Institute of Medical Engineering, Graz University of Technology, Stremayrgasse 16, 8010 Graz, Austria.
Institute for Mathematics and Scientific Computing, University of Graz, NAWI Graz, Heinrichstrasse 36, 8010 Graz, Austria.
Neuroimage. 2017 Aug 15;157:81-96. doi: 10.1016/j.neuroimage.2017.05.054. Epub 2017 May 27.

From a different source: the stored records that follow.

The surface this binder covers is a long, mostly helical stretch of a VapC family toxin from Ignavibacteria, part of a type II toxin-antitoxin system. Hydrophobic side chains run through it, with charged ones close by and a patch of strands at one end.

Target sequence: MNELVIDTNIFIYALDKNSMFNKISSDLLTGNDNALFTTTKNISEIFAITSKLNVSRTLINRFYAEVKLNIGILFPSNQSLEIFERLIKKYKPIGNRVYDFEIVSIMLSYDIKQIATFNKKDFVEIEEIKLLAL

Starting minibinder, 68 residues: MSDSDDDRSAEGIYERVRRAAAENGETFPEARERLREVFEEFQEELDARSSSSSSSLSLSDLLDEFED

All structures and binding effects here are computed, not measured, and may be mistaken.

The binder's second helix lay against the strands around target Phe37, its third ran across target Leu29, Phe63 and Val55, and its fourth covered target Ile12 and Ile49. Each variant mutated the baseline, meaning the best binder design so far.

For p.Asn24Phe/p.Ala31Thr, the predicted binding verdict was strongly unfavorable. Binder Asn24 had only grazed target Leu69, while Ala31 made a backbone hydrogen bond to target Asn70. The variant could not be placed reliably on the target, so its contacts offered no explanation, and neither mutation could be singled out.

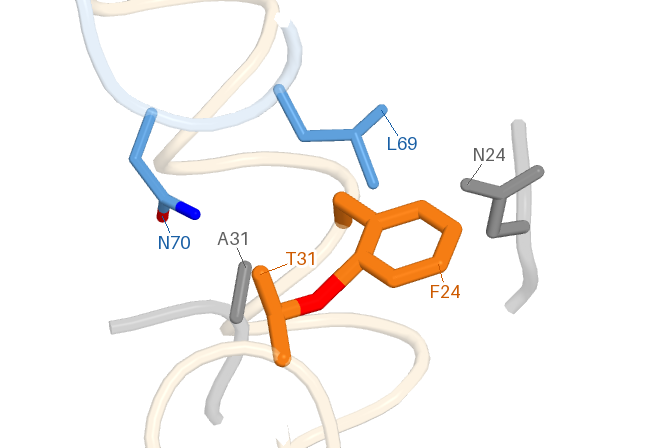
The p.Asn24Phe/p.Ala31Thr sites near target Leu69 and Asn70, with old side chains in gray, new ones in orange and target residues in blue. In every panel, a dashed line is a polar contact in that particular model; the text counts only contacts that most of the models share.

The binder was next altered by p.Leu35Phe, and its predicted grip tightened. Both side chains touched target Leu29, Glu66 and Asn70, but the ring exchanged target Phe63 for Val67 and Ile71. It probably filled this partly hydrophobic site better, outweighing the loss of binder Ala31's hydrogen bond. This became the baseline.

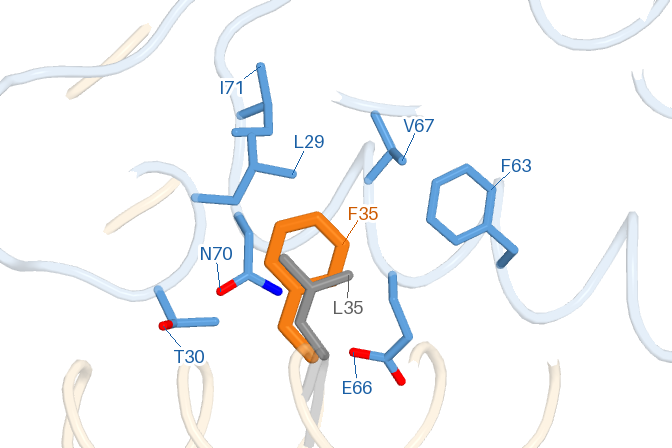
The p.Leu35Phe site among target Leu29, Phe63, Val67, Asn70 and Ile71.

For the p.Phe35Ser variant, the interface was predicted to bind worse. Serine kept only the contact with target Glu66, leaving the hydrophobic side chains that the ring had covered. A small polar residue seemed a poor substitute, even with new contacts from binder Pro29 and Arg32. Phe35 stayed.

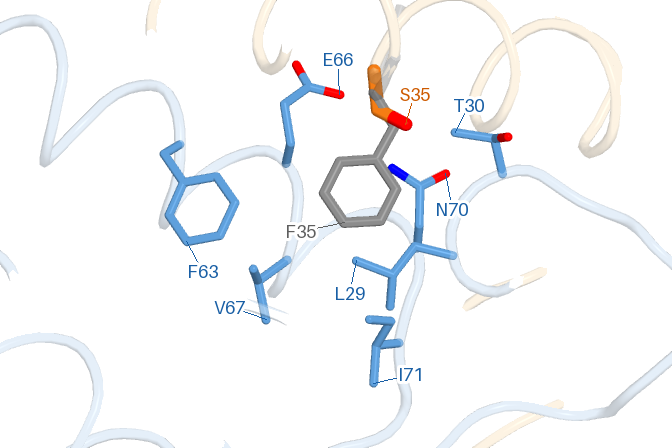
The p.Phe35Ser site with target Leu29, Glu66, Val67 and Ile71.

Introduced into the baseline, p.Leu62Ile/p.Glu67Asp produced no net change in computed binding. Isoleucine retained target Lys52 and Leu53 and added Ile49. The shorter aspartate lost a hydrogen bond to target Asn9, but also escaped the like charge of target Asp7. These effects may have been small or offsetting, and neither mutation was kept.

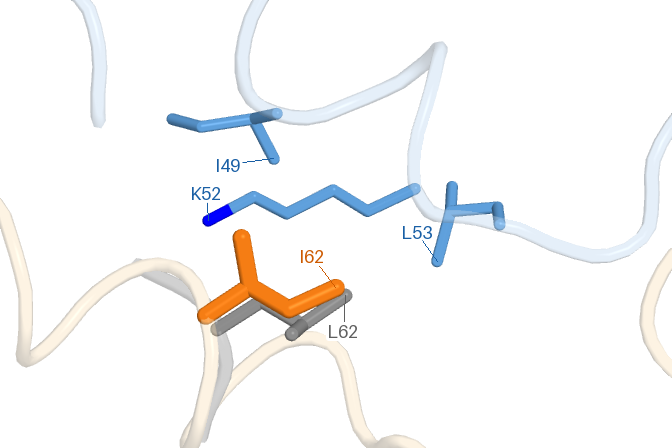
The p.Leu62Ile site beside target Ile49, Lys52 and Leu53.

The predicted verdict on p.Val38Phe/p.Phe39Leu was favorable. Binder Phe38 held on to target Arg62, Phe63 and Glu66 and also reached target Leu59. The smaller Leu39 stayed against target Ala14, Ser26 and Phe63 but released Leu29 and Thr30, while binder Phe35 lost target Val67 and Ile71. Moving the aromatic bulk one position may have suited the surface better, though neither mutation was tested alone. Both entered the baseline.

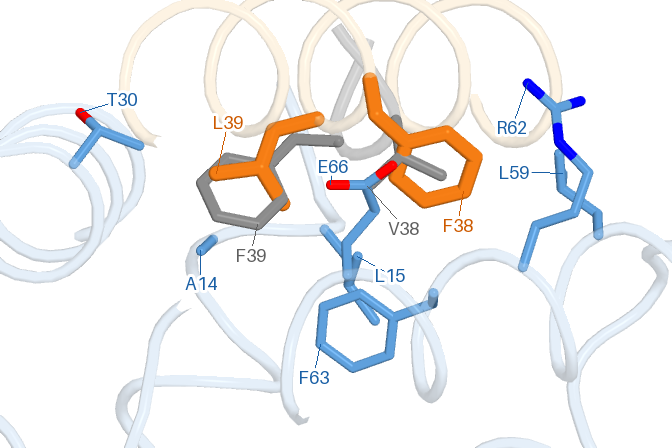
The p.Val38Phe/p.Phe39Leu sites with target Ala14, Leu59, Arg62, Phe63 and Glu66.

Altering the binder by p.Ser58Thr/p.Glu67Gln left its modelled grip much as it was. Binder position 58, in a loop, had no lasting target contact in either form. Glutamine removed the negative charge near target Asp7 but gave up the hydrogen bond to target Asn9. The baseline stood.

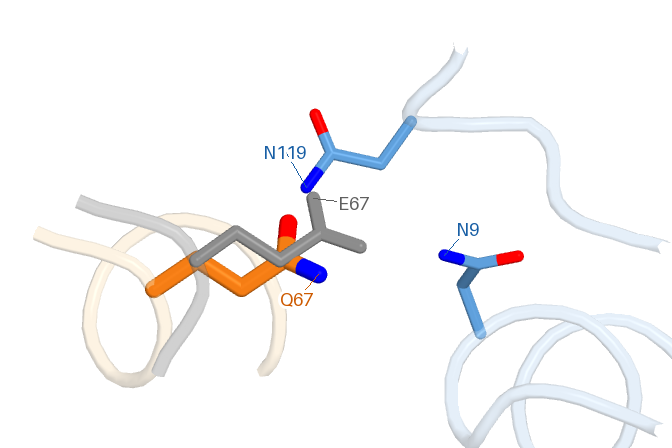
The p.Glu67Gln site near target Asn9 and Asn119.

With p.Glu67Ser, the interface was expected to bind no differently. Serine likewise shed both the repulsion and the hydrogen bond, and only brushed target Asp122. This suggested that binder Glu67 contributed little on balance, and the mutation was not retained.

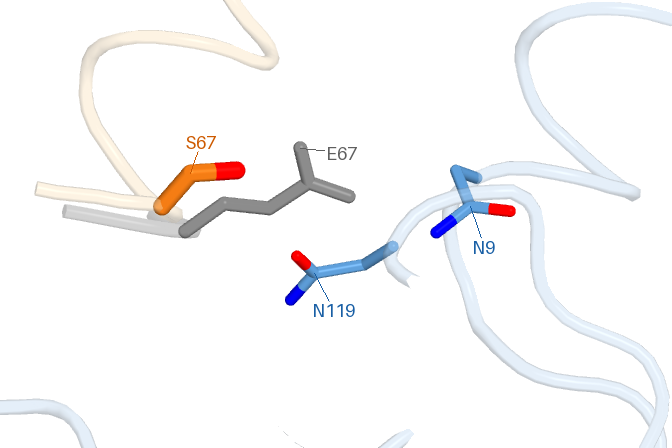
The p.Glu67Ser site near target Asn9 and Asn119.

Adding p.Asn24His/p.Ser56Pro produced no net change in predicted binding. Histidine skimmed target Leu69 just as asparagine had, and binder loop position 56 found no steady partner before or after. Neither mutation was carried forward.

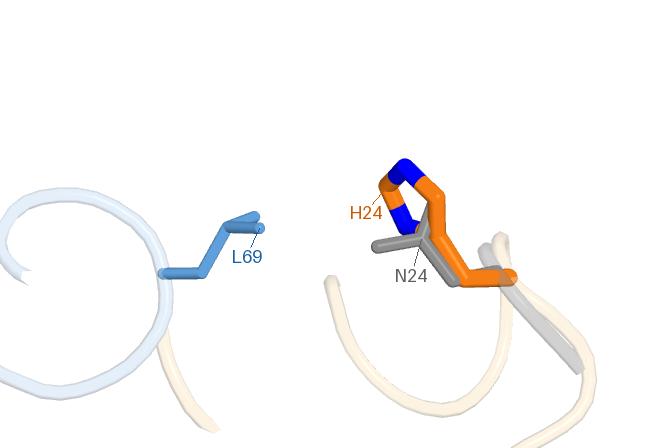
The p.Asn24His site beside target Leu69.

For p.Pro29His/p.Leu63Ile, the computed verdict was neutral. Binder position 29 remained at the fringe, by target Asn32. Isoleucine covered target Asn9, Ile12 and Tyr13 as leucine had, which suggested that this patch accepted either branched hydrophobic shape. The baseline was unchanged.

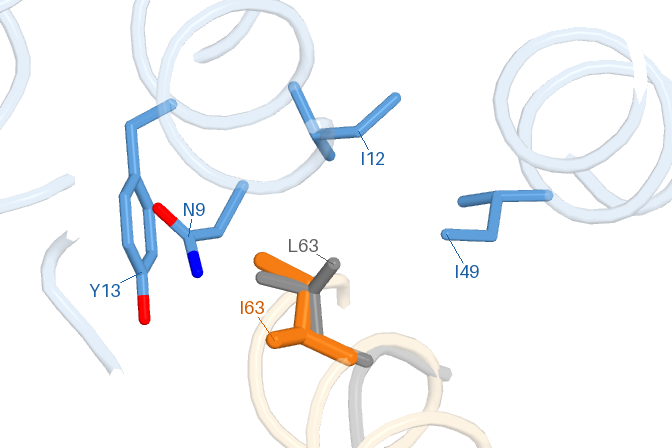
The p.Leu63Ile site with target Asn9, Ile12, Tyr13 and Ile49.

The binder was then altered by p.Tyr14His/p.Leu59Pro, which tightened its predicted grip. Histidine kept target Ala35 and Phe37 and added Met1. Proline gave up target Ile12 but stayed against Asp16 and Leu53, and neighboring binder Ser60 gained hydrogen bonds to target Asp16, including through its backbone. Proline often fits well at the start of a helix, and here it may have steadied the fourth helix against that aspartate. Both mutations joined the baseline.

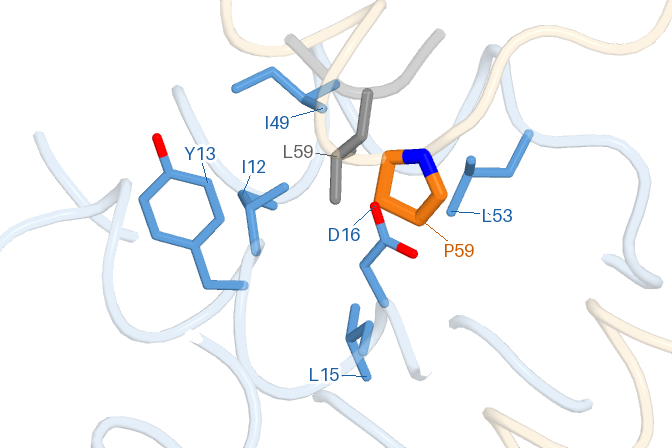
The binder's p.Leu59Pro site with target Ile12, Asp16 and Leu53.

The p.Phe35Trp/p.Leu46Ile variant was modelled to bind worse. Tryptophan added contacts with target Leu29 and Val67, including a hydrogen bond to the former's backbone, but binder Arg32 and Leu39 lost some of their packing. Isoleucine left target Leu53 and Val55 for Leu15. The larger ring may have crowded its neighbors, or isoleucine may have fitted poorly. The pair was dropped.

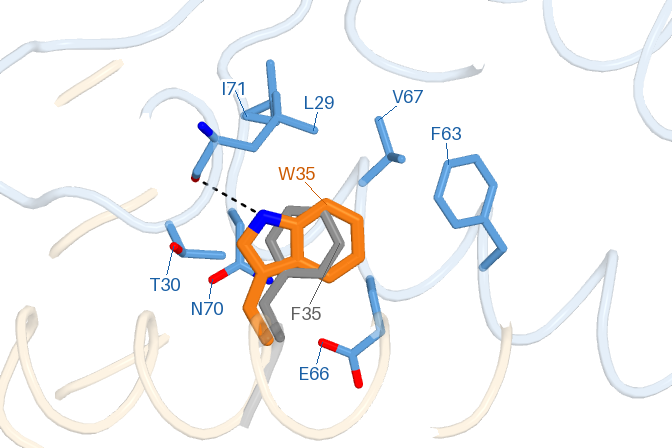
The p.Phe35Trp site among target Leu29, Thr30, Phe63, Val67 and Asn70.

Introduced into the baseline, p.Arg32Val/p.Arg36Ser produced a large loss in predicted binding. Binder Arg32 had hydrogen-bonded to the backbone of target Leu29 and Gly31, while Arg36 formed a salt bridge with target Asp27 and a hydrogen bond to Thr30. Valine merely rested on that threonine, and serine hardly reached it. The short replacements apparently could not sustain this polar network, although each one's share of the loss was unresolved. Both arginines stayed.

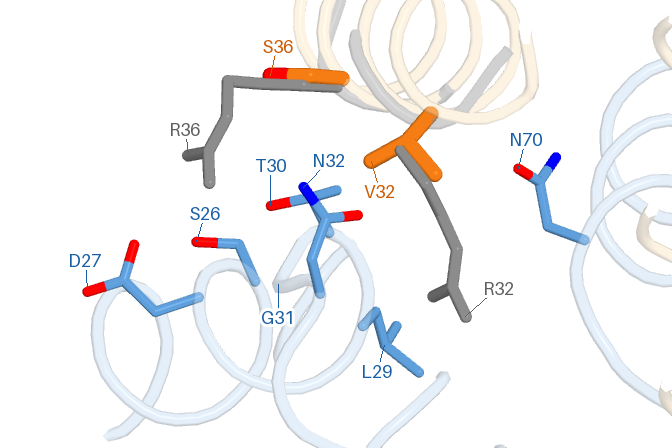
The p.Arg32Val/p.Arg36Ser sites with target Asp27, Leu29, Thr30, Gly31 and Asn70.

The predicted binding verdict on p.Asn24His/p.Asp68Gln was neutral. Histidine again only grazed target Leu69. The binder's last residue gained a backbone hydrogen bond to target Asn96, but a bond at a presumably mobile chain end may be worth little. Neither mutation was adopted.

In arterial spin labeling (ASL) a perfusion weighted image is achieved by subtracting a label image from a control image. This perfusion weighted image has an intrinsically low signal to noise ratio and numerous measurements are required to achieve reliable image quality, especially at higher spatial resolutions. To overcome this limitation various denoising approaches have been published using the perfusion weighted image as input for denoising. In this study we propose a new spatio-temporal filtering approach based on total generalized variation (TGV) regularization which exploits the inherent information of control and label pairs simultaneously. In this way, the temporal and spatial similarities of all images are used to jointly denoise the control and label images. To assess the effect of denoising, virtual ground truth data were produced at different SNR levels. Furthermore, high-resolution in-vivo pulsed ASL data sets were acquired and processed. The results show improved image quality, quantitative accuracy and robustness against outliers compared to seven state of the art denoising approaches.
在动脉自旋标记(ASL)中,通过从对照图像中减去标记图像来获得灌注加权图像。该灌注加权图像固有地具有低信噪比,并且需要进行多次测量才能获得可靠的图像质量,尤其是在更高的空间分辨率下。为了克服这一限制,已经使用各种去噪方法来发布,将灌注加权图像作为输入用于去噪。在这项研究中,我们提出了一种新的基于全广义变分(TGV)正则化的时空滤波方法,该方法同时利用了控制和标记对的固有信息。通过这种方式,利用所有图像的时间和空间相似性来共同对控制和标记图像进行去噪。为了评估去噪效果,在不同 SNR 水平下生成了虚拟真实数据。此外,还采集和处理了高分辨率的体内脉冲 ASL 数据集。结果表明,与七种最先进的去噪方法相比,该方法在图像质量、定量准确性和抗异常值能力方面均有所提高。